I also see an issue with sourcing. The profile notes that at George W. Bush's inauguration in 2001, Graham prayed "in Jesus' name." It then cites church historian Martin Marty saying that Billy Graham used to pray in the more generic name of "the Lord." That indirect quote is borrowed from Grossman's own 2001 indepth on inaugural invocations. But if you follow the link, you'll read:
Baptist evangelist Franklin Graham, filling in for his ailing father, Billy Graham, ended his invocation as his father did at the inaugural ceremony in 1989 for Bush's father. Back then Billy Graham said: "All this we pray in the name of the Father, the Son and the Holy Spirit." And his benediction ended with a blessing drawn from Psalms and familiar in many faiths.
Franklin added: "the Son, the Lord Jesus Christ."
"The final prayer rather ruled out a lot of people," Marty then says. Eh? Does anyone really miss who is meant by "God the Son"? Even if Jesus isn’t named, Jews and Muslims wouldn't likely add an "amen" to Billy's trinitarian reference. So the prayers of father and son don’t really sound that different.
Then there's the use of a specialist on one religious leader to comment on another:
"He doesn’t have to run for office to be ‘political,’" said Susan Harding, an anthropologist of religion at the University of California, Santa Cruz. She’s the author of a book on the late Jerry Falwell Sr., who ran a 50-state-capitals tour in the 1970s.
"Franklin is vying for leader of the hard-right evangelicals," succeeding Falwell (whose son endorsed Trump). They long for "an old-fashioned triumphalist Christian world where Christianity is Truth with a capital T," she said.
So Harding wrote a book about Jerry Falwell, and that makes her an expert on Franklin Graham? I don’t see that -- especially when Franklin, unlike Falwell Jr., won't endorse Trump. And Franklin may be fine with the "F" word, but does that make him a leader of "hard-right evangelicals"? He should have had a chance to answer such a judgmental view.
That section is surprising, because RNS does let him answer some critics:
Where Graham sees himself standing by biblical truth, others see his words turned into ammunition for discrimination, particularly toward Muslims and toward lesbian, gay, bisexual and transgender people. Where’s the line between Christian truth-telling and hate speech?
"If you disagree with them, it’s hate speech. That’s the line. OK. That’s the line," said Graham. By the standard he upholds, the gospel, Graham does not think he has crossed it.

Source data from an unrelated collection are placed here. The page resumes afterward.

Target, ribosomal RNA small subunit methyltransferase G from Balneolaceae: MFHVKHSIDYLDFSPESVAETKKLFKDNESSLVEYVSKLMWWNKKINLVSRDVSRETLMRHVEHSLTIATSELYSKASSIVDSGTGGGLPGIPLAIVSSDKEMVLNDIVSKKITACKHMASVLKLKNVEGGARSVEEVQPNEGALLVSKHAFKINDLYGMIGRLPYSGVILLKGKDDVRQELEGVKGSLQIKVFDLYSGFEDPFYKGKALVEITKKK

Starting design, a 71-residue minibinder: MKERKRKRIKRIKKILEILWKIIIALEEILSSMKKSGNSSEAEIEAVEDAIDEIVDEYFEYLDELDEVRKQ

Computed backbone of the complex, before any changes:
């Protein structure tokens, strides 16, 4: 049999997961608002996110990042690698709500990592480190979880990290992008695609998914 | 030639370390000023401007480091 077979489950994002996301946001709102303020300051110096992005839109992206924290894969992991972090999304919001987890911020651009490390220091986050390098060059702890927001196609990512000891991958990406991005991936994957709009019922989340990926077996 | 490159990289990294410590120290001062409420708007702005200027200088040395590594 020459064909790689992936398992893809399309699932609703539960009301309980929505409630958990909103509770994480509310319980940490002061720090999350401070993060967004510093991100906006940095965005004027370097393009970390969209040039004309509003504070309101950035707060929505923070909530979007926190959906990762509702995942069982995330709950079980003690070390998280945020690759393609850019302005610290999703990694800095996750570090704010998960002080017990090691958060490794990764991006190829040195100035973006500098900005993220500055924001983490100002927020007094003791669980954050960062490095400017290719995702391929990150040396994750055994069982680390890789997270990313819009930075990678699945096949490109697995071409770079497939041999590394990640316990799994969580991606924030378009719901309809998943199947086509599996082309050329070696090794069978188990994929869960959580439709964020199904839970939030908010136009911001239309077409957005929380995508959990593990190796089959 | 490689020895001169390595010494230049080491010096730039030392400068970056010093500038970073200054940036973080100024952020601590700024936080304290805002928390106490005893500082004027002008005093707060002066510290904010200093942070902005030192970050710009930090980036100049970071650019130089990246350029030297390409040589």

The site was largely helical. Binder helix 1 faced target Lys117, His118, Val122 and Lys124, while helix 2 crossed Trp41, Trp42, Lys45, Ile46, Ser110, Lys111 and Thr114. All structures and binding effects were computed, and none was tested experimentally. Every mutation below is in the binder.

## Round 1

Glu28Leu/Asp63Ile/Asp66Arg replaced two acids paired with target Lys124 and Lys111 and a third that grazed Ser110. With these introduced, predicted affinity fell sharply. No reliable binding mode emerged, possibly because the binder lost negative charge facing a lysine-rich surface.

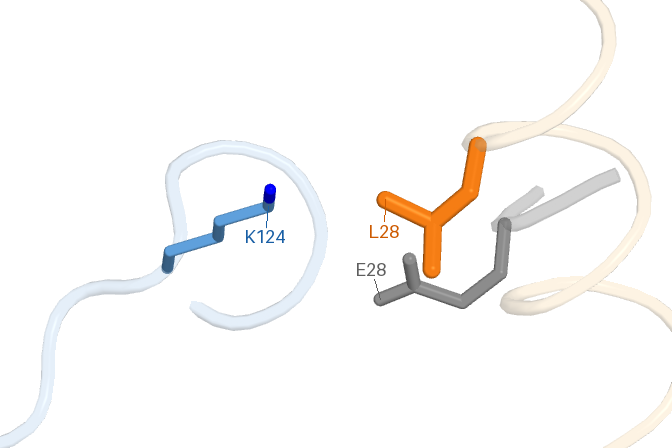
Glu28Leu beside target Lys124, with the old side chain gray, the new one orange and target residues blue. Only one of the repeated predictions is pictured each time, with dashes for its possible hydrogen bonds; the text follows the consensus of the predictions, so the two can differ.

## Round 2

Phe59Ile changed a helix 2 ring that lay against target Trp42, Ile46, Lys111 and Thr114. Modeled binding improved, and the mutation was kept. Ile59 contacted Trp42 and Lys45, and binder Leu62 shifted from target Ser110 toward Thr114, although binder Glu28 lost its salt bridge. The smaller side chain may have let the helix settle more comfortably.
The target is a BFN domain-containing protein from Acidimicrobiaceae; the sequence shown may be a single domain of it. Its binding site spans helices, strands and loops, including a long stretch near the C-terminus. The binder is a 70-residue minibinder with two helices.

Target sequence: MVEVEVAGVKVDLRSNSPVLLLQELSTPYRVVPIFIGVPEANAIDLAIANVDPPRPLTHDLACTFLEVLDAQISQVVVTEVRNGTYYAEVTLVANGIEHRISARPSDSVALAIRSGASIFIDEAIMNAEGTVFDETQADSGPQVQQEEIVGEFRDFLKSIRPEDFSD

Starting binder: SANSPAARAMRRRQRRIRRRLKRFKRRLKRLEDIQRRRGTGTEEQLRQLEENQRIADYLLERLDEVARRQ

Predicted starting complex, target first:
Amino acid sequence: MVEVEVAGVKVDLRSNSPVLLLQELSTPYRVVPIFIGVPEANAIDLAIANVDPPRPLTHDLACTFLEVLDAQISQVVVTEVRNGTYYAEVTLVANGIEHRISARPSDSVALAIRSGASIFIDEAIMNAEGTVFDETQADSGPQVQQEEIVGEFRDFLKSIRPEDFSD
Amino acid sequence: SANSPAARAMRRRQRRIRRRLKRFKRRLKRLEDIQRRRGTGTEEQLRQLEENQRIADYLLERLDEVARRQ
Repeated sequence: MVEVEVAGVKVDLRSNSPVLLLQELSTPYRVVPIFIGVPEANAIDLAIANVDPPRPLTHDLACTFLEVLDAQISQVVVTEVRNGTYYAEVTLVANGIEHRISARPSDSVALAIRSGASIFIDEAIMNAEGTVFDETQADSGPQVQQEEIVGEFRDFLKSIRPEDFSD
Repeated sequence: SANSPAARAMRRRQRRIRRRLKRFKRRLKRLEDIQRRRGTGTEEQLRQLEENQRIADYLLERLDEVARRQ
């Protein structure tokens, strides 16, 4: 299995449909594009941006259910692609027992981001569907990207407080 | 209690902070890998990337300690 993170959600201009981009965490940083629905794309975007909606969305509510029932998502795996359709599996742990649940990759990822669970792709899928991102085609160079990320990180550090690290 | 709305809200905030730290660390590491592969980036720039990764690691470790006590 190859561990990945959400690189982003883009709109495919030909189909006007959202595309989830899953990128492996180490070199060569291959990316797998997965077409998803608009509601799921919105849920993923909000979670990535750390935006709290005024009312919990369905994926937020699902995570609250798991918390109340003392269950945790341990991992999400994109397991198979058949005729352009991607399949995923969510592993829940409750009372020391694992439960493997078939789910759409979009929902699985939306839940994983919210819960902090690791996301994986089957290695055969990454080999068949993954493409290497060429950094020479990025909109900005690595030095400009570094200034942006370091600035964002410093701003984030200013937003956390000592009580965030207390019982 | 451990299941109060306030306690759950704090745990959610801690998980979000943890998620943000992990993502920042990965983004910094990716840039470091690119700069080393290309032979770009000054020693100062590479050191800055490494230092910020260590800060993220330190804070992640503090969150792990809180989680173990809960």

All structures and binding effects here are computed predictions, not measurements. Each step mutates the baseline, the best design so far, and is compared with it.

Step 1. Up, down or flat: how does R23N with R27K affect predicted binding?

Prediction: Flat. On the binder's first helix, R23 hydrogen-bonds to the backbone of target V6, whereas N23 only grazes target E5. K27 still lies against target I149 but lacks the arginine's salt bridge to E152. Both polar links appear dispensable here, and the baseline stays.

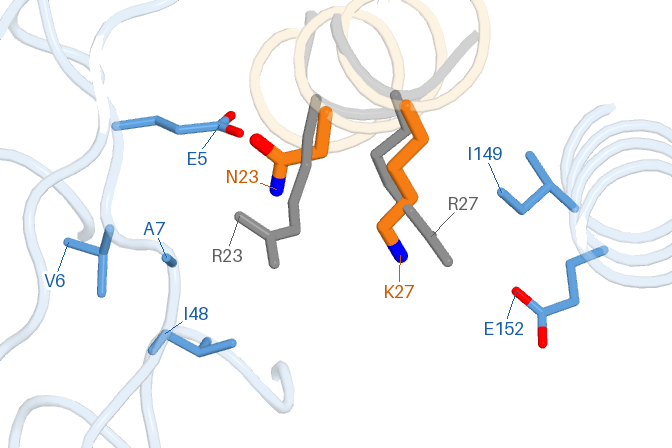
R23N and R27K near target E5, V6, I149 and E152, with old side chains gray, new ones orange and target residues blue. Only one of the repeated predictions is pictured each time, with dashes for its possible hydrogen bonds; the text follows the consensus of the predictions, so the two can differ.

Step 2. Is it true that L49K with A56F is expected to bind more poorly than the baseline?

Thumbs up, though, on the way the profile brings up some of the many good things Franklin has done. It acknowledges that Samaritan's Purse is often first in and last out whenever disaster victims need help. It says how Franklin personally worked for the release of Pastor Saeed Abedini from a prison in Iran. And how he called and visited anti-government rebels in Oregon to help end the standoff there.
"If those moments are overlooked when he’s calling forth the Christian civic soldiers to battle at the ballot box, it’s irrelevant to Graham’s goal: To make America Christian again as he understands it," RNS says.
Fair enough. Franklin Graham is not Donald Trump, or even Billy Graham. And neither is he a Jerry Falwell. Yes, similarities help us understand people. So do differences.